Alles afwegende zal de rechtbank, aan verdachte een gevangenisstraf opleggen voor de duur van 6 maanden, waarvan 2 maanden voorwaardelijk, met een proeftijd van 3 jaren en met aftrek van de tijd die verdachte in voorarrest heeft doorgebracht. Het onvoorwaardelijke strafdeel duurt daarmee niet veel langer dan de tijd dat verdachte heeft vastgezeten. Mede nu de rechtbank minder bewezen acht dan de officier van justitie is de straf lager dan de eis.

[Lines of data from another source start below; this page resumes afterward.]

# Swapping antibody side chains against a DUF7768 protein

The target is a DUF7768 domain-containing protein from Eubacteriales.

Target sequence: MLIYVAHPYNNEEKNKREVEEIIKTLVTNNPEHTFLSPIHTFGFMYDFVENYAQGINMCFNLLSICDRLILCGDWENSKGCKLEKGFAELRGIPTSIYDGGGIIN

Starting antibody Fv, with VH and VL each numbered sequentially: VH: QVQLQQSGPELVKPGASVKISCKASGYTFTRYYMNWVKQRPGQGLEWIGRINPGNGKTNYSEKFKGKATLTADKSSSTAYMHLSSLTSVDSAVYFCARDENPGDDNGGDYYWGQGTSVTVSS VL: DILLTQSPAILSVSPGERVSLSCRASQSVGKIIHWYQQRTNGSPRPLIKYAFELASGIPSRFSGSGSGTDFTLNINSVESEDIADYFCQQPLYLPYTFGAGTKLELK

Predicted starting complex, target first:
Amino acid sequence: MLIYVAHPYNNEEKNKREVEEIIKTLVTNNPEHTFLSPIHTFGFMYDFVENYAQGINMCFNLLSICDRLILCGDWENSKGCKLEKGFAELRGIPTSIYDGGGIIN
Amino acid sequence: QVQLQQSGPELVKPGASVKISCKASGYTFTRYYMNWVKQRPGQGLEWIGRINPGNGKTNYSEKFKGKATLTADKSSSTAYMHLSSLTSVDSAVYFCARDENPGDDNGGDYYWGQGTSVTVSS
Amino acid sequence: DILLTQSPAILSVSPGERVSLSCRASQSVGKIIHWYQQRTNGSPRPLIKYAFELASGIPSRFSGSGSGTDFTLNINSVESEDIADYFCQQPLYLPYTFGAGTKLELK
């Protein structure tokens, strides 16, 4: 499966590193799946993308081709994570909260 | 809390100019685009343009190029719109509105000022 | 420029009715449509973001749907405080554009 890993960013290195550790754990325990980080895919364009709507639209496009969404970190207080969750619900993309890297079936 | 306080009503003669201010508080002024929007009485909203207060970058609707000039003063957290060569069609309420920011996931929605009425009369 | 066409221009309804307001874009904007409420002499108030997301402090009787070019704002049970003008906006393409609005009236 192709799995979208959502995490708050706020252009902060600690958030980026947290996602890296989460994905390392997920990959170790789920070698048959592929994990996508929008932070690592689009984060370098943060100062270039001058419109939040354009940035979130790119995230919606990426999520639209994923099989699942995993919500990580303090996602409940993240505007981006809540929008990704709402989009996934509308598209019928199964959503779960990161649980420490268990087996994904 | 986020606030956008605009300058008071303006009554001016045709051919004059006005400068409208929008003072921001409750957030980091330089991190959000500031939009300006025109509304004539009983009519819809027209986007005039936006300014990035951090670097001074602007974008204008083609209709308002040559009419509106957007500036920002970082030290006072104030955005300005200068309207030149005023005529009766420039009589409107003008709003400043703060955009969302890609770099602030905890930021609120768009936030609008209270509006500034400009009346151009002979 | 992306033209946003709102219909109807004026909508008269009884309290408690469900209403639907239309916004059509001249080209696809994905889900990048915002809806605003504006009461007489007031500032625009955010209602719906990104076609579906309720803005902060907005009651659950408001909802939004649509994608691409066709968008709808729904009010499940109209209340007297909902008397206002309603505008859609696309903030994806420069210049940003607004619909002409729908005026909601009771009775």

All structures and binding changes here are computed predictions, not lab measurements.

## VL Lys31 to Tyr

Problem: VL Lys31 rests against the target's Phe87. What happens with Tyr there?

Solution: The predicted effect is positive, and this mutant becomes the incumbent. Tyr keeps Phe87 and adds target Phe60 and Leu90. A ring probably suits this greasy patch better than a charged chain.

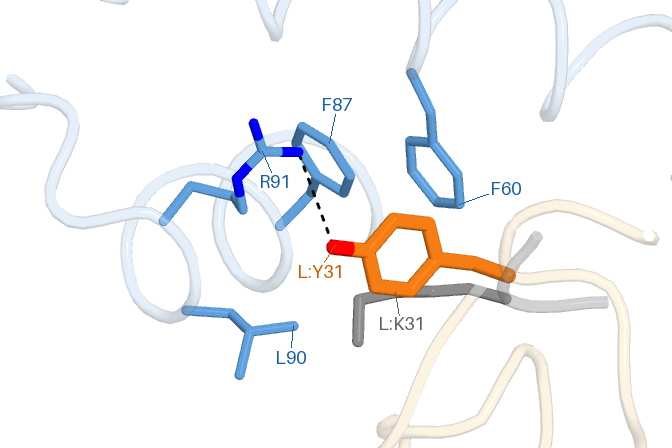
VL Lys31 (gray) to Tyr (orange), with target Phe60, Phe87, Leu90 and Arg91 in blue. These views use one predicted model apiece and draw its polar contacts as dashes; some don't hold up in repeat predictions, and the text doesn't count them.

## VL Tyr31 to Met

8.De toegepaste wettelijke bepalingen

De oplegging van de straf is gegrond op de artikelen 14a, 14b, 14c, 57, 300, 310 en 350 van het Wetboek van Strafrecht.

9.De beslissing

De rechtbank:
 verklaart bewezen dat verdachte het tenlastegelegde, zoals vermeld onder ‘De bewezenverklaring’, heeft begaan;
 verklaart niet bewezen hetgeen verdachte meer of anders is ten laste gelegd dan hierboven bewezen is verklaard en spreekt verdachte daarvan vrij;
 verstaat dat het aldus bewezenverklaarde oplevert de strafbare feiten zoals vermeld onder ‘De kwalificatie van het bewezenverklaarde’;
 verklaart verdachte hiervoor strafbaar;
 veroordeelt verdachte wegens het bewezenverklaarde tot
een gevangenisstraf voor de duur van 6 (zes) maanden;
 bepaalt dat een gedeelte van deze gevangenisstraf, te weten
2 (twee) maanden, niet ten uitvoer zal worden gelegd, tenzij de rechter later anders mocht gelasten, omdat verdachte zich voor het einde van de proeftijd van 3 (drie) jaren schuldig heeft gemaakt aan een strafbaar feit;
 beveelt dat de tijd, door verdachte vóór de tenuitvoerlegging van deze uitspraak in voorlopige hechtenis doorgebracht, bij de uitvoering van de opgelegde gevangenisstraf in mindering zal worden gebracht;
 heft de voorlopige hechtenis op met ingang van het tijdstip waarop de duur van deze hechtenis gelijk wordt aan die van de straf.
Dit vonnis is gewezen door mr. M.W.R. Koch (voorzitter), mr. T.P.E.E. van Groeningen en mr. P. Verkroost, rechters, in tegenwoordigheid van mr. S.F.A. Vrede, griffier, en uitgesproken ter openbare terechtzitting van deze rechtbank op 24 april 2025.
Mr. M.W.R. Koch is buiten staat dit vonnis te ondertekenen.

Voetnoten

1.Het bewijs is terug te vinden in het in de wettelijke vorm door verbalisant [verbalisant] van de politie Eenheid Oost-Nederland, opgemaakte proces-verbaal, dossiernummer PL0600-2025002455, gesloten op 6 januari 2025 en in de bijbehorende in wettelijke vorm opgemaakte processen-verbaal en overige schriftelijke bescheiden, tenzij anders vermeld. De vindplaatsvermeldingen verwijzen naar de pagina’s van het doorgenummerde dossier, tenzij anders vermeld.